“The White Devil’s Daughters” shines a historical spotlight on a problem that continues to plague the world today: human trafficking. The “white devil” was Donaldina Cameron, an immigrant from New Zealand who ran the Methodist Church mission home in San Francisco for over 30 years around the turn of the last century. The “daughters” were the Chinese girls she rescued from a life of forced prostitution.
Siler’s research is thorough, with 70 pages of notes and appendices. Using letters, journals, newspaper articles and other documents, she recounts the struggles of one determined woman against formidable opposition. Besides battling ruthless Chinese slave traders who would stop at nothing to get back their valuable “investment,” Cameron was also hamstrung by a political and judicial system that was often either apathetic or corrupt. Add to that an immigration policy that abetted the problem by refusing to allow Chinese women to immigrate, creating a ratio that peaked at 22 men to one woman, and you can see the difficulty.
At that time, churches were the primary opposition to the sex slave trade, and their efforts were motivated by a desire to offer humanitarian aid and evangelism.
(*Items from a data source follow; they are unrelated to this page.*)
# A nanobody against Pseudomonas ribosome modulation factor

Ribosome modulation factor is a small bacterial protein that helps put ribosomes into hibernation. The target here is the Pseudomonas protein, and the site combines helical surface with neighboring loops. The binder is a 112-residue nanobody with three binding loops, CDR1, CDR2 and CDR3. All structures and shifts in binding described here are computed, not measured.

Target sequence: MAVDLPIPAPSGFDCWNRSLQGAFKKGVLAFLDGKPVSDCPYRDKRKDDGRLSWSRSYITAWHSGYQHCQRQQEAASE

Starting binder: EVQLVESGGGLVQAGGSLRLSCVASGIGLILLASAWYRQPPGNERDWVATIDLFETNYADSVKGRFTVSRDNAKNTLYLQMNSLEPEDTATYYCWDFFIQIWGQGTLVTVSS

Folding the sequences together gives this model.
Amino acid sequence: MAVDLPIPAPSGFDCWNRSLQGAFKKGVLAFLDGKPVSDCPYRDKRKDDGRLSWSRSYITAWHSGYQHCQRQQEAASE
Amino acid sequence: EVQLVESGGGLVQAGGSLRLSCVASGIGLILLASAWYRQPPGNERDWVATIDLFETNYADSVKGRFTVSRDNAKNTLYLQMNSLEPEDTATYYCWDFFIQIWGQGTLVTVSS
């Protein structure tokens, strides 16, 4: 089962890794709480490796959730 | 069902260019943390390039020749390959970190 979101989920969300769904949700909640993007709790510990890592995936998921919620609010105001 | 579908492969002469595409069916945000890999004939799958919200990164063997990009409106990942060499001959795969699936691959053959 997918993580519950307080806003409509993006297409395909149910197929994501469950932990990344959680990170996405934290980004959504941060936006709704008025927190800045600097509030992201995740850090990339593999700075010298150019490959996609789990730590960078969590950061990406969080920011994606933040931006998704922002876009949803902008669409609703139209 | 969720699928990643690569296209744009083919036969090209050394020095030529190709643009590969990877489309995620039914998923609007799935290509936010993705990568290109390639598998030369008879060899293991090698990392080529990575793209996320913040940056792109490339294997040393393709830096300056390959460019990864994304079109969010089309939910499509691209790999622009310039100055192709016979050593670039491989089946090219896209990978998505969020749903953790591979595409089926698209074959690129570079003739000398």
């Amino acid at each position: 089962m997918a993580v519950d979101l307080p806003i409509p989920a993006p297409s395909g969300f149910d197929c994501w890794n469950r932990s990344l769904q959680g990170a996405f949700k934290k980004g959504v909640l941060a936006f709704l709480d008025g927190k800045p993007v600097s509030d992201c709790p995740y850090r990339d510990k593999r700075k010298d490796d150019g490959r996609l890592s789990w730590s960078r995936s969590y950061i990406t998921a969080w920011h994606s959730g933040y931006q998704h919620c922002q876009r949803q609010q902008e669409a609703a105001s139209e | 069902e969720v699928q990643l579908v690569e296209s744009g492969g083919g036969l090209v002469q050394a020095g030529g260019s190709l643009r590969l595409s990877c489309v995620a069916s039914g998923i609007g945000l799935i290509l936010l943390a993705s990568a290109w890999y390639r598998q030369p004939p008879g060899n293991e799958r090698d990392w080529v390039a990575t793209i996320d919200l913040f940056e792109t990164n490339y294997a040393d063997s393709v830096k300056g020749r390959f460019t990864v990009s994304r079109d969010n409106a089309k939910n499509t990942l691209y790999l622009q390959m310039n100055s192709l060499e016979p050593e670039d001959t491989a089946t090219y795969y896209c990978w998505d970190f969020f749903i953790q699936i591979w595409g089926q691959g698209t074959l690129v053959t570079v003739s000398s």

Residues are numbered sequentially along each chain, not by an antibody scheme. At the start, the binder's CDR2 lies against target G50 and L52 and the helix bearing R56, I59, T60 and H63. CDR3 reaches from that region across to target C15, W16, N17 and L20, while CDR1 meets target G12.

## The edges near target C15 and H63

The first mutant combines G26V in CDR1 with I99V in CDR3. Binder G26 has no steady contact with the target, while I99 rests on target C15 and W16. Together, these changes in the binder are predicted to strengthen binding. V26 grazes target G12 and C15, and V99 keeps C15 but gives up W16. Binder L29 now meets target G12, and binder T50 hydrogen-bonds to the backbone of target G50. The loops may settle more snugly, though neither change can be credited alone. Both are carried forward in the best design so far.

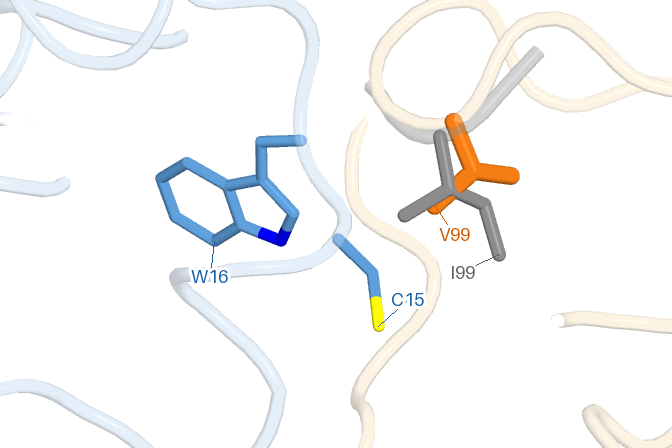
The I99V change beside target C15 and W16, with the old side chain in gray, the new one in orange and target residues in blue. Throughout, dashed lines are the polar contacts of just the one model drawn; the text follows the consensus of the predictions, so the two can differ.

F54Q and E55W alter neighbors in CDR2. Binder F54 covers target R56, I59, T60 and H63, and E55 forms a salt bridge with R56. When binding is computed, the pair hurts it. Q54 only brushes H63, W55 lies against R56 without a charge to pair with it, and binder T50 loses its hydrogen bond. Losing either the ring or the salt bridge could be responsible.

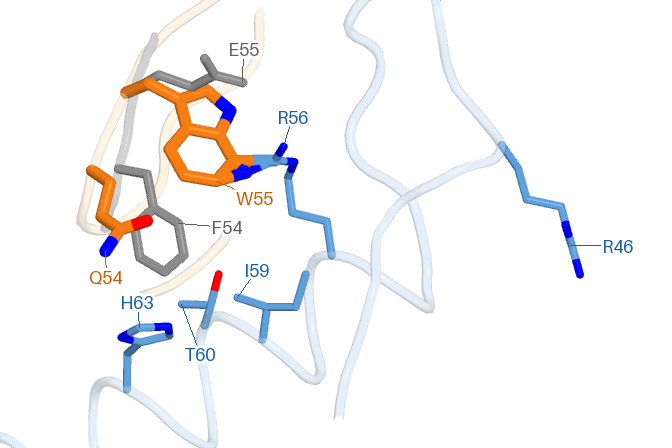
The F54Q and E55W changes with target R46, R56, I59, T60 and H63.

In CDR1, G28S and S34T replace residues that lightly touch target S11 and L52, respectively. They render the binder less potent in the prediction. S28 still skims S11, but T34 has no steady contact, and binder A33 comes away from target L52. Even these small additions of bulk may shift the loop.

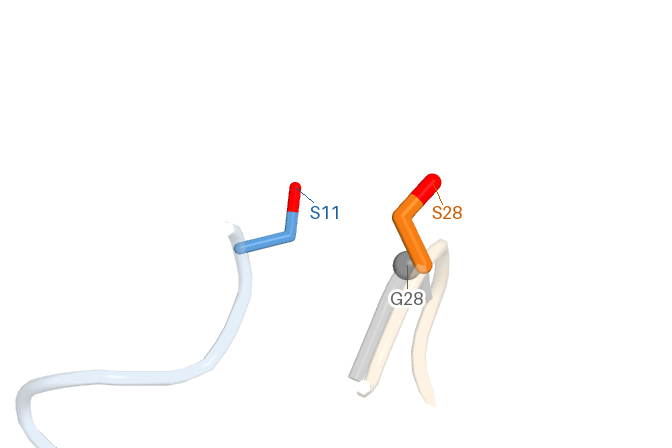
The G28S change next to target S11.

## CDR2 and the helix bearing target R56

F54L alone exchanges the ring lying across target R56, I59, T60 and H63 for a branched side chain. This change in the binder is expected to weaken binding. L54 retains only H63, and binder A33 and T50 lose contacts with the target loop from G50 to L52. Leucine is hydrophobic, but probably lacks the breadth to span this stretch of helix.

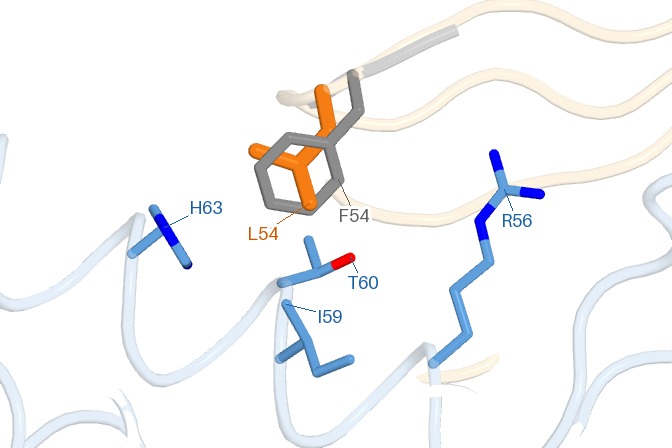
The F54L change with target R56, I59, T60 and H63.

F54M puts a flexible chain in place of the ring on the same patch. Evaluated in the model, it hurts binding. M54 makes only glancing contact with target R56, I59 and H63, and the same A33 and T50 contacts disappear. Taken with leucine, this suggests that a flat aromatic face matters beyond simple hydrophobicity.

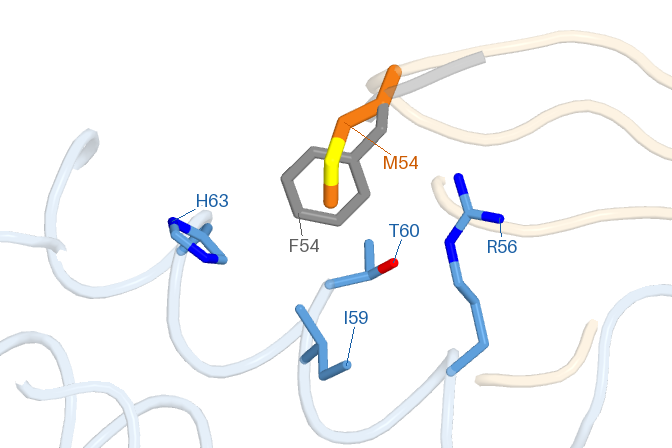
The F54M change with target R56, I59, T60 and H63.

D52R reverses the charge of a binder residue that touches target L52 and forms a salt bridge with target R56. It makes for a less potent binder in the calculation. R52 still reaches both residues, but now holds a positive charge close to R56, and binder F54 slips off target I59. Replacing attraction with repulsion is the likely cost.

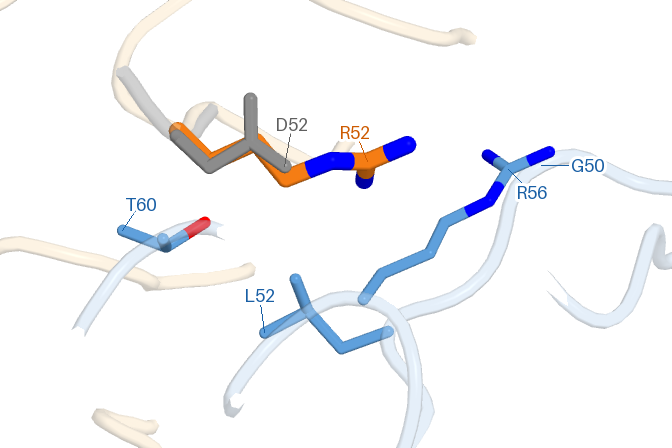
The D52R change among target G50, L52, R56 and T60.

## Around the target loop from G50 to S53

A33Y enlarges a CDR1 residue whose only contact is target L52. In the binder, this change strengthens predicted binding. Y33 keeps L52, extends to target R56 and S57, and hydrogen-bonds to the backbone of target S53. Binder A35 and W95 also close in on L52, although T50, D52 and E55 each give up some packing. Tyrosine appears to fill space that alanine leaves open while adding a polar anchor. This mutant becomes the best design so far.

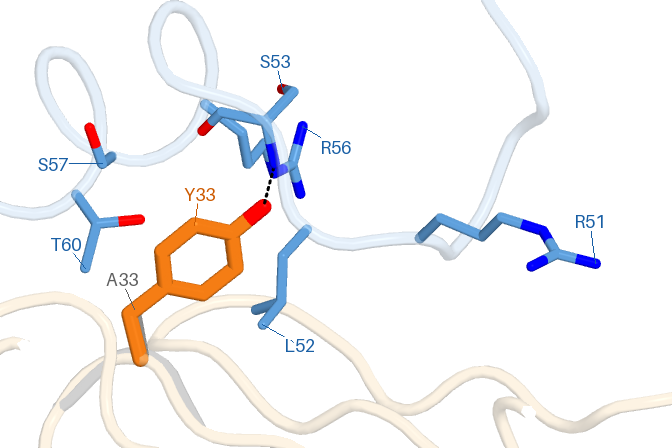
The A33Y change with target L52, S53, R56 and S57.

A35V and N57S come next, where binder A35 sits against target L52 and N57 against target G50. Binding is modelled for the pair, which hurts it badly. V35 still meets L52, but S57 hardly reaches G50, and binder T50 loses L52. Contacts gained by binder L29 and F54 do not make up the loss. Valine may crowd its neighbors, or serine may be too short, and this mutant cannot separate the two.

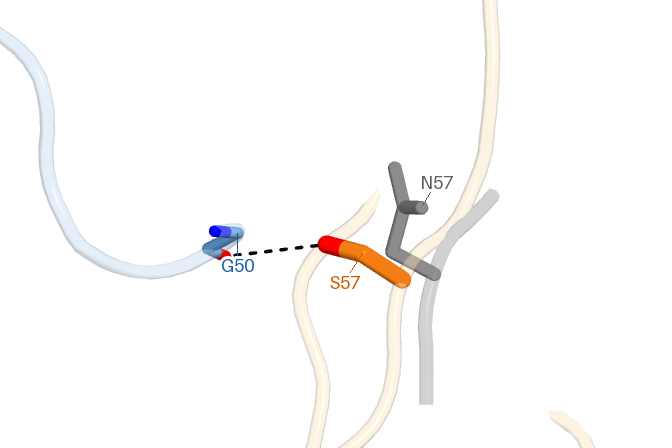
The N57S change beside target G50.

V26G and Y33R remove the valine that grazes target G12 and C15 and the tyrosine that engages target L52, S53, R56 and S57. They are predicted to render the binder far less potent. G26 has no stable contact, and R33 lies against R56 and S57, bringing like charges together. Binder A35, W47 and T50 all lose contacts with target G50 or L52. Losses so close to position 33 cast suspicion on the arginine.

Siler details the stories of many of Cameron’s “daughters” who became Christians and spent the rest of their lives living out their faith by helping others who found their way to the home at 920 Sacramento St. over the years.
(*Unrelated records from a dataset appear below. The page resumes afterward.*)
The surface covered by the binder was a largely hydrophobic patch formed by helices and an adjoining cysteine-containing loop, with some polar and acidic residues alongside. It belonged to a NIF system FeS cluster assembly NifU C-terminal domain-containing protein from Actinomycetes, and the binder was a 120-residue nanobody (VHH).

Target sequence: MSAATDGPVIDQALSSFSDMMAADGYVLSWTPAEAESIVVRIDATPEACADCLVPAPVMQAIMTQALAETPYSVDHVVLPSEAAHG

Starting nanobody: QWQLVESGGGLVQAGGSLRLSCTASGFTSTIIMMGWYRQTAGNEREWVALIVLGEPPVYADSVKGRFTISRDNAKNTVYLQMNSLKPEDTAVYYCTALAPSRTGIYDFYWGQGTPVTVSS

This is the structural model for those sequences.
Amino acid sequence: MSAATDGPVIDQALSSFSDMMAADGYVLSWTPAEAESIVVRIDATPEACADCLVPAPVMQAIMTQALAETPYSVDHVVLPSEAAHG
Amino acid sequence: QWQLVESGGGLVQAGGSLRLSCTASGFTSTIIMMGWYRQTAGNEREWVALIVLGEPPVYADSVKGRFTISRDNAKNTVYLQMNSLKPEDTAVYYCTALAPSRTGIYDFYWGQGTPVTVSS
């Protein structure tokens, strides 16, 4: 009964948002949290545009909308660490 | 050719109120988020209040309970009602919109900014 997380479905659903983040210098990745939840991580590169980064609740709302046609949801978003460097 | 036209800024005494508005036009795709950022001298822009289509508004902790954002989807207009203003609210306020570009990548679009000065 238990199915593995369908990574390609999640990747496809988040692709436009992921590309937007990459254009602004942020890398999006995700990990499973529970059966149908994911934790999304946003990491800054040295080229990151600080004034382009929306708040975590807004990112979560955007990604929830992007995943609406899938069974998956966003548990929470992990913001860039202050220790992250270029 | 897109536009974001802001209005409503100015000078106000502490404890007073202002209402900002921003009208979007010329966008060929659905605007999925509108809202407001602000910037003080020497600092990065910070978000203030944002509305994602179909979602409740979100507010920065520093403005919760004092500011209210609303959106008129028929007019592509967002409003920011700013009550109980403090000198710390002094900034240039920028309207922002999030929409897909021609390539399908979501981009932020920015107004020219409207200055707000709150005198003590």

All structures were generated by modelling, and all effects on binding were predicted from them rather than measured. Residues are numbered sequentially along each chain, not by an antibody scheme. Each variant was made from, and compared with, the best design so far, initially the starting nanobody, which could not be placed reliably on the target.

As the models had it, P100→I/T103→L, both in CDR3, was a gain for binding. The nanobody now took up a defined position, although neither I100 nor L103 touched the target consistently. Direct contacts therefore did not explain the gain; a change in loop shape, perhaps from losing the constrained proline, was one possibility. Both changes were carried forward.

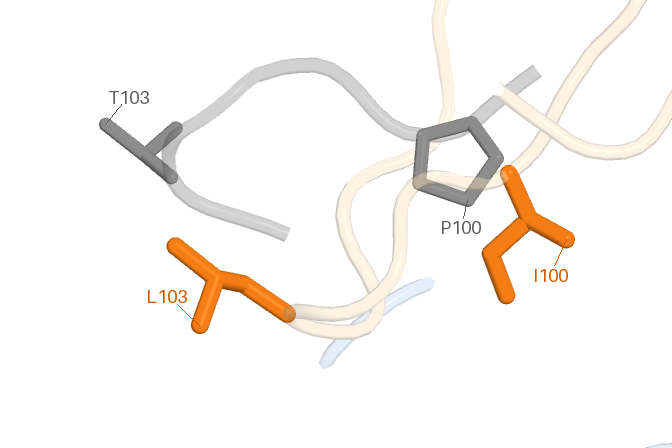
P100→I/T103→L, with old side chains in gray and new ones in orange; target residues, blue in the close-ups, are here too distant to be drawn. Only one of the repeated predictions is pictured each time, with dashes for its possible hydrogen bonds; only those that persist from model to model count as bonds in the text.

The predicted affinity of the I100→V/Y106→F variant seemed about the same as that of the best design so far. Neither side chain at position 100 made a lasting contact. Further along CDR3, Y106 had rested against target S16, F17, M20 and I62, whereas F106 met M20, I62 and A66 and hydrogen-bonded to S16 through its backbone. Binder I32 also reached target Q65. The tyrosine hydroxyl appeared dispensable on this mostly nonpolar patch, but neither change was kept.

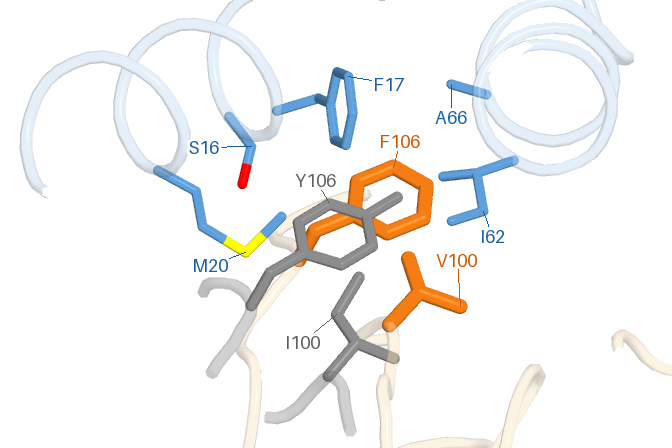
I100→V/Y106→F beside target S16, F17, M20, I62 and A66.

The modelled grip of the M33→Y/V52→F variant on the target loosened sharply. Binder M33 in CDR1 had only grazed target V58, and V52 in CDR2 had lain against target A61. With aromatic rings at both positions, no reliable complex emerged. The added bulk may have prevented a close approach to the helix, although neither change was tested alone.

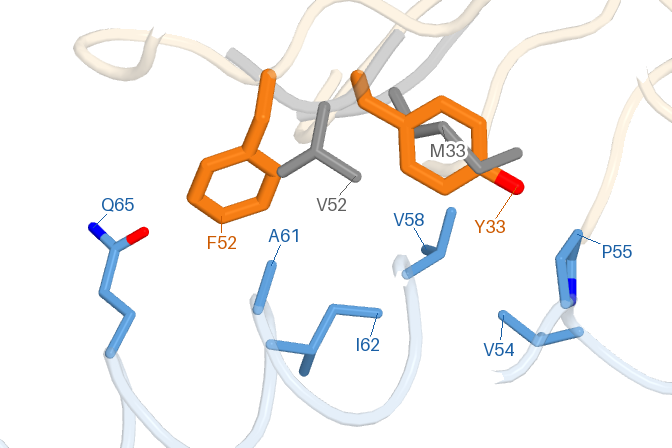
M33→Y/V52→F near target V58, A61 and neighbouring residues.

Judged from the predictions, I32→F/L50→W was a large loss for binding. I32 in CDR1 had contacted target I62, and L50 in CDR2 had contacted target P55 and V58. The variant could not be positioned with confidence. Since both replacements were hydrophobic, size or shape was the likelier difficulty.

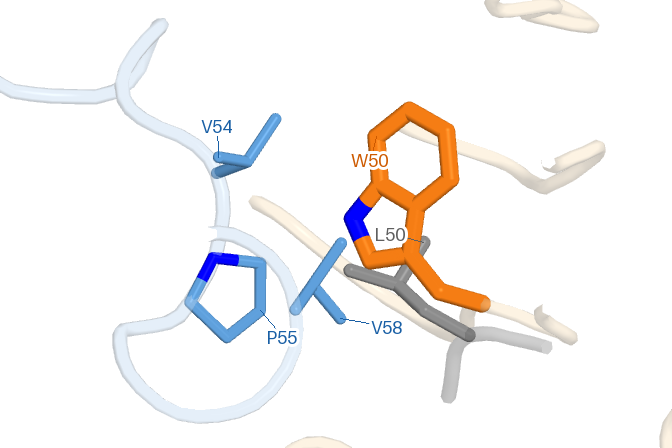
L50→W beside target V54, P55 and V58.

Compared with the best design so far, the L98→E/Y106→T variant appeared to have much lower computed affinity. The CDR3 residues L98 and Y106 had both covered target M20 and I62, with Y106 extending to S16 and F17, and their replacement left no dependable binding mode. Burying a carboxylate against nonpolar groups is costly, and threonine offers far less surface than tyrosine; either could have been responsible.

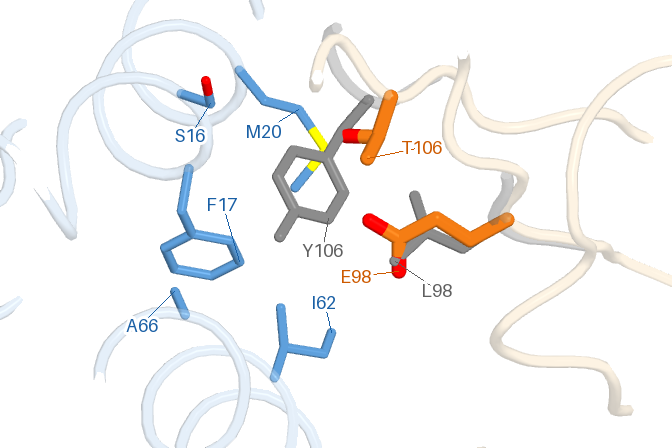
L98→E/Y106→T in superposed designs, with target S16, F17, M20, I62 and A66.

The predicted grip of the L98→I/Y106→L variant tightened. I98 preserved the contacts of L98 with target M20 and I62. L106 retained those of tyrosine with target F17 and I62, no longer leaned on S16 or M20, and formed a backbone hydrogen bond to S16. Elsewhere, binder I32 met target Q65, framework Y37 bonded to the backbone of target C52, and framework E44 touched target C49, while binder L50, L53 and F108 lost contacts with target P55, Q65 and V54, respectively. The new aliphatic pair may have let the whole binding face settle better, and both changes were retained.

Siler’s academic approach to faith could be described as “looking at, rather than looking along,” to paraphrase C.S. Lewis. She spends some time examining the conversions of the Chinese, evaluating whether they were genuine or merely expedient. Though in most cases she concludes that their faith was real, and often includes quotes from their letters as support, this same story could be written by another author for a different audience and would probably have a very different feel.
If Cameron lived today, she might not appreciate the phrase “Well-behaved women rarely make history,” and yet it seems made for her. It’s ironic that someone so devout was also defying conventional roles and even breaking the law to do what she felt called to do. By helping other women gain their freedom, she gained one of her own—a theme that runs through the book. Even without any analysis, though, these events make for compelling reading.
Wendy Migdal is a freelance reviewer in Fredericksburg.